> [Material shown]:
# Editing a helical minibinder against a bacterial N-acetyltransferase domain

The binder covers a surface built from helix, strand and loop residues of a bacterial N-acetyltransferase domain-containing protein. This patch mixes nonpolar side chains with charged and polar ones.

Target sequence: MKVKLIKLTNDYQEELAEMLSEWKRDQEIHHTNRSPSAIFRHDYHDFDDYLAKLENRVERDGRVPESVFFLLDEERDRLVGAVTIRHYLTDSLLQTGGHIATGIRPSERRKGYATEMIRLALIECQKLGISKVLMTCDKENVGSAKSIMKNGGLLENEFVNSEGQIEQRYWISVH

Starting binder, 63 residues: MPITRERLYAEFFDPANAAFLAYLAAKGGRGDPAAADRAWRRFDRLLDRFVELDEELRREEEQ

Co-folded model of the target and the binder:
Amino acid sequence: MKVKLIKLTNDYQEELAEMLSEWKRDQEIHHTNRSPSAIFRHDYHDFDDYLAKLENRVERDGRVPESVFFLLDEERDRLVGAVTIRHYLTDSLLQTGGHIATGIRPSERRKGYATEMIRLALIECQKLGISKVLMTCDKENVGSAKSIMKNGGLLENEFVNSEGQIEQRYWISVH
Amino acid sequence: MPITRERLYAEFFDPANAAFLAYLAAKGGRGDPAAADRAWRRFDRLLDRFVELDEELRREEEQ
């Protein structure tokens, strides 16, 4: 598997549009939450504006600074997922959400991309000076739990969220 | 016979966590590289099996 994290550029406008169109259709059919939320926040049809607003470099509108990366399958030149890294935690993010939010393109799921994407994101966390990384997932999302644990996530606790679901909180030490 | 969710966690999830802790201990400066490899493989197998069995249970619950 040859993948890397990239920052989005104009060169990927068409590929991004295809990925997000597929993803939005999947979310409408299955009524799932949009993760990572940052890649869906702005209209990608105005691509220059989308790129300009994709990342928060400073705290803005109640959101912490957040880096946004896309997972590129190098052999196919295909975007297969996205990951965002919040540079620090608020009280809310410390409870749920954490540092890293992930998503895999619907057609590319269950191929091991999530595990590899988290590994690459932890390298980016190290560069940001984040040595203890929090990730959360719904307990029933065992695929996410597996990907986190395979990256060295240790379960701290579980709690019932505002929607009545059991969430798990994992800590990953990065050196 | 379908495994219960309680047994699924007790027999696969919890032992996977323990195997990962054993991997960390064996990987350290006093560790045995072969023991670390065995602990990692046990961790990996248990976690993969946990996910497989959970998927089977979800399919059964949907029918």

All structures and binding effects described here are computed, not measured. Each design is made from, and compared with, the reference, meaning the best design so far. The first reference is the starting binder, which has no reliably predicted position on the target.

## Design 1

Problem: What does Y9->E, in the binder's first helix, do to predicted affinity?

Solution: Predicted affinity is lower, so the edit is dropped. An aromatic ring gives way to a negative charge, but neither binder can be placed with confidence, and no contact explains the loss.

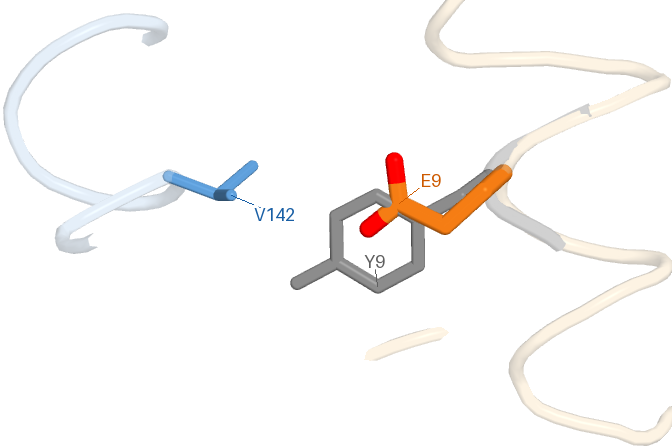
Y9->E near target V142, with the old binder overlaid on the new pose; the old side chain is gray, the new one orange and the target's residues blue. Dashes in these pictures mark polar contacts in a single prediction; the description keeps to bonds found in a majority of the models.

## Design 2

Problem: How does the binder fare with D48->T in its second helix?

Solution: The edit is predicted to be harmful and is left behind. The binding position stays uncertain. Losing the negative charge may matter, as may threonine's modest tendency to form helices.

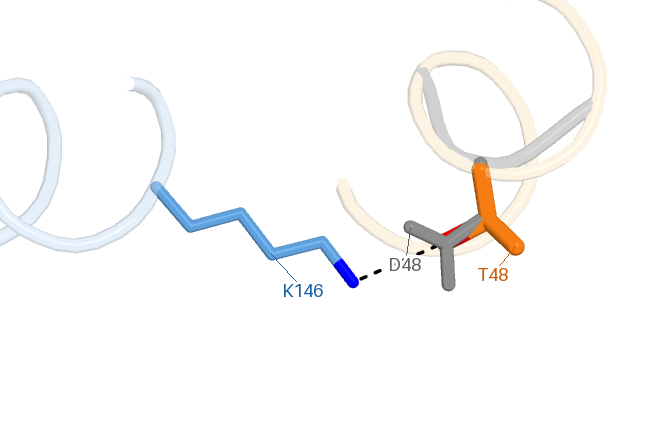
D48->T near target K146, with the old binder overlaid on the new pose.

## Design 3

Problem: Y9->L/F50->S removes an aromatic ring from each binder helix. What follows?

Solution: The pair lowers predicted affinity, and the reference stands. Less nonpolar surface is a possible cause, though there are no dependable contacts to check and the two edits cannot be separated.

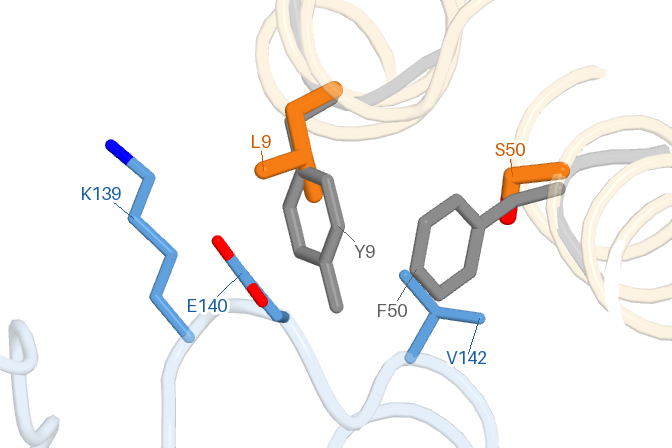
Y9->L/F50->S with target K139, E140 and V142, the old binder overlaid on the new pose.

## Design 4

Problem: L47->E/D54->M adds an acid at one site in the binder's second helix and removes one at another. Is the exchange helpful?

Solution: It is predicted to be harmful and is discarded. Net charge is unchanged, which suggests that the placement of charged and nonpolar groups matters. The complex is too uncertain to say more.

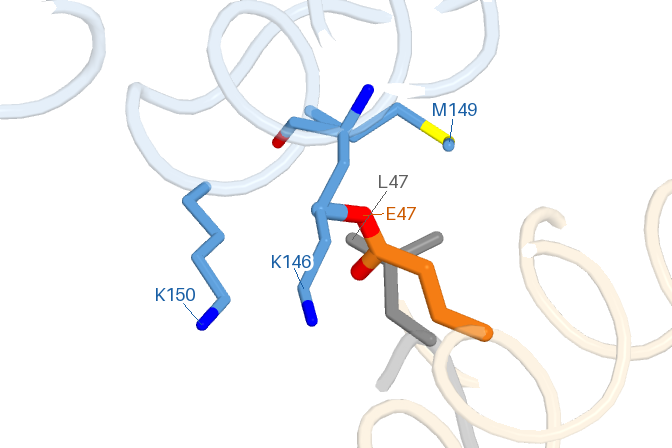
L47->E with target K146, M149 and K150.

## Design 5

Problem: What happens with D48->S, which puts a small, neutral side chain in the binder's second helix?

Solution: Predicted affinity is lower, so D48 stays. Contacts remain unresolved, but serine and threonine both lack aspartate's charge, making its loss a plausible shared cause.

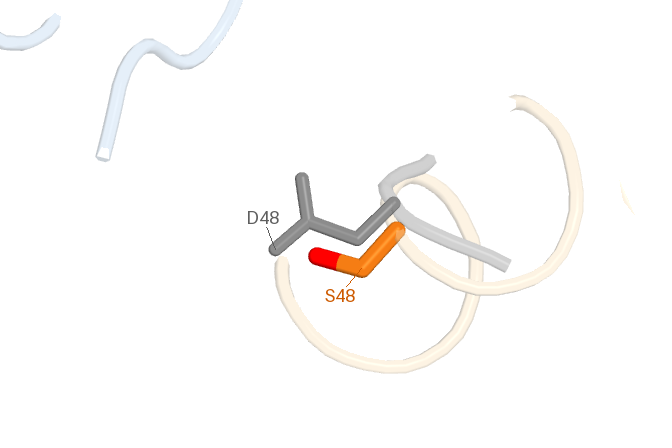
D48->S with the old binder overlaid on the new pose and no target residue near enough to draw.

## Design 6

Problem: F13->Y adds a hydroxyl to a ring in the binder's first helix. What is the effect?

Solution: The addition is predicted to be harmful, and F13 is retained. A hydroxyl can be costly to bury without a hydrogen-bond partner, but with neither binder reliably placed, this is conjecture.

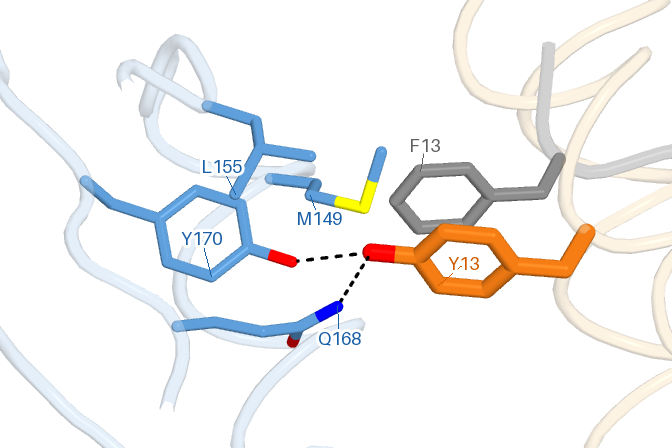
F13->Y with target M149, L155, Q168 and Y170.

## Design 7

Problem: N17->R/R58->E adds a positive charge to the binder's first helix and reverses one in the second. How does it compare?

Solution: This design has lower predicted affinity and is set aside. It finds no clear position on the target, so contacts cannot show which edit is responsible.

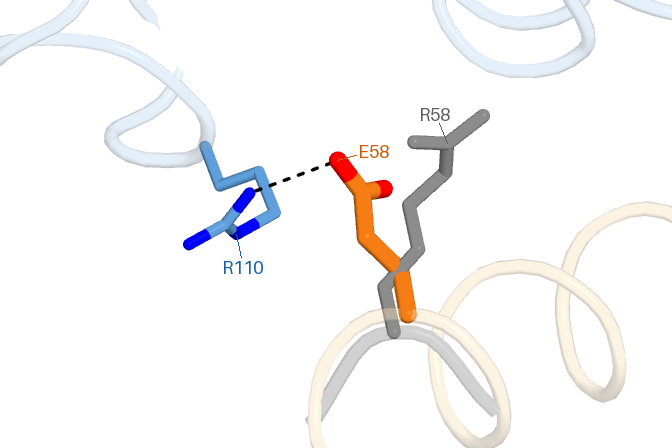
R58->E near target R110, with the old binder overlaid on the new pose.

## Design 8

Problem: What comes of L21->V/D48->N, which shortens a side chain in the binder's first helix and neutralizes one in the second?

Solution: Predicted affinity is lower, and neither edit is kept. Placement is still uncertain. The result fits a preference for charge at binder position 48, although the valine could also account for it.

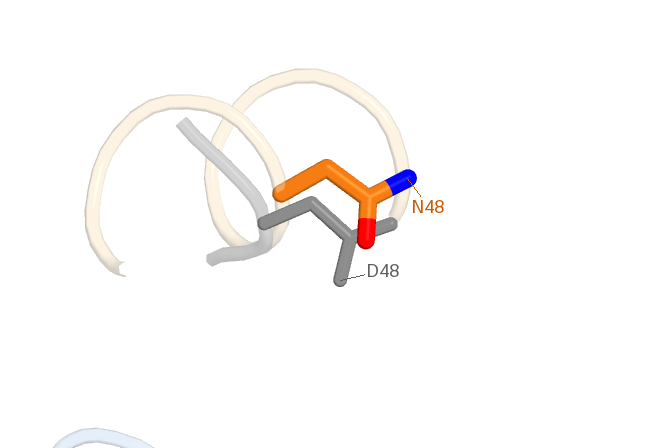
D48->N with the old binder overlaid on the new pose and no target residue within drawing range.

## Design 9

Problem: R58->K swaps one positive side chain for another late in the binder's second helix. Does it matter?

> [Work required]:
Copy every line in the listing above where the string "negative" turns up.

> [Reply to the exercise]:
Solution: Predicted affinity is lower, so the edit is dropped. An aromatic ring gives way to a negative charge, but neither binder can be placed with confidence, and no contact explains the loss.
Solution: The edit is predicted to be harmful and is left behind. The binding position stays uncertain. Losing the negative charge may matter, as may threonine's modest tendency to form helices.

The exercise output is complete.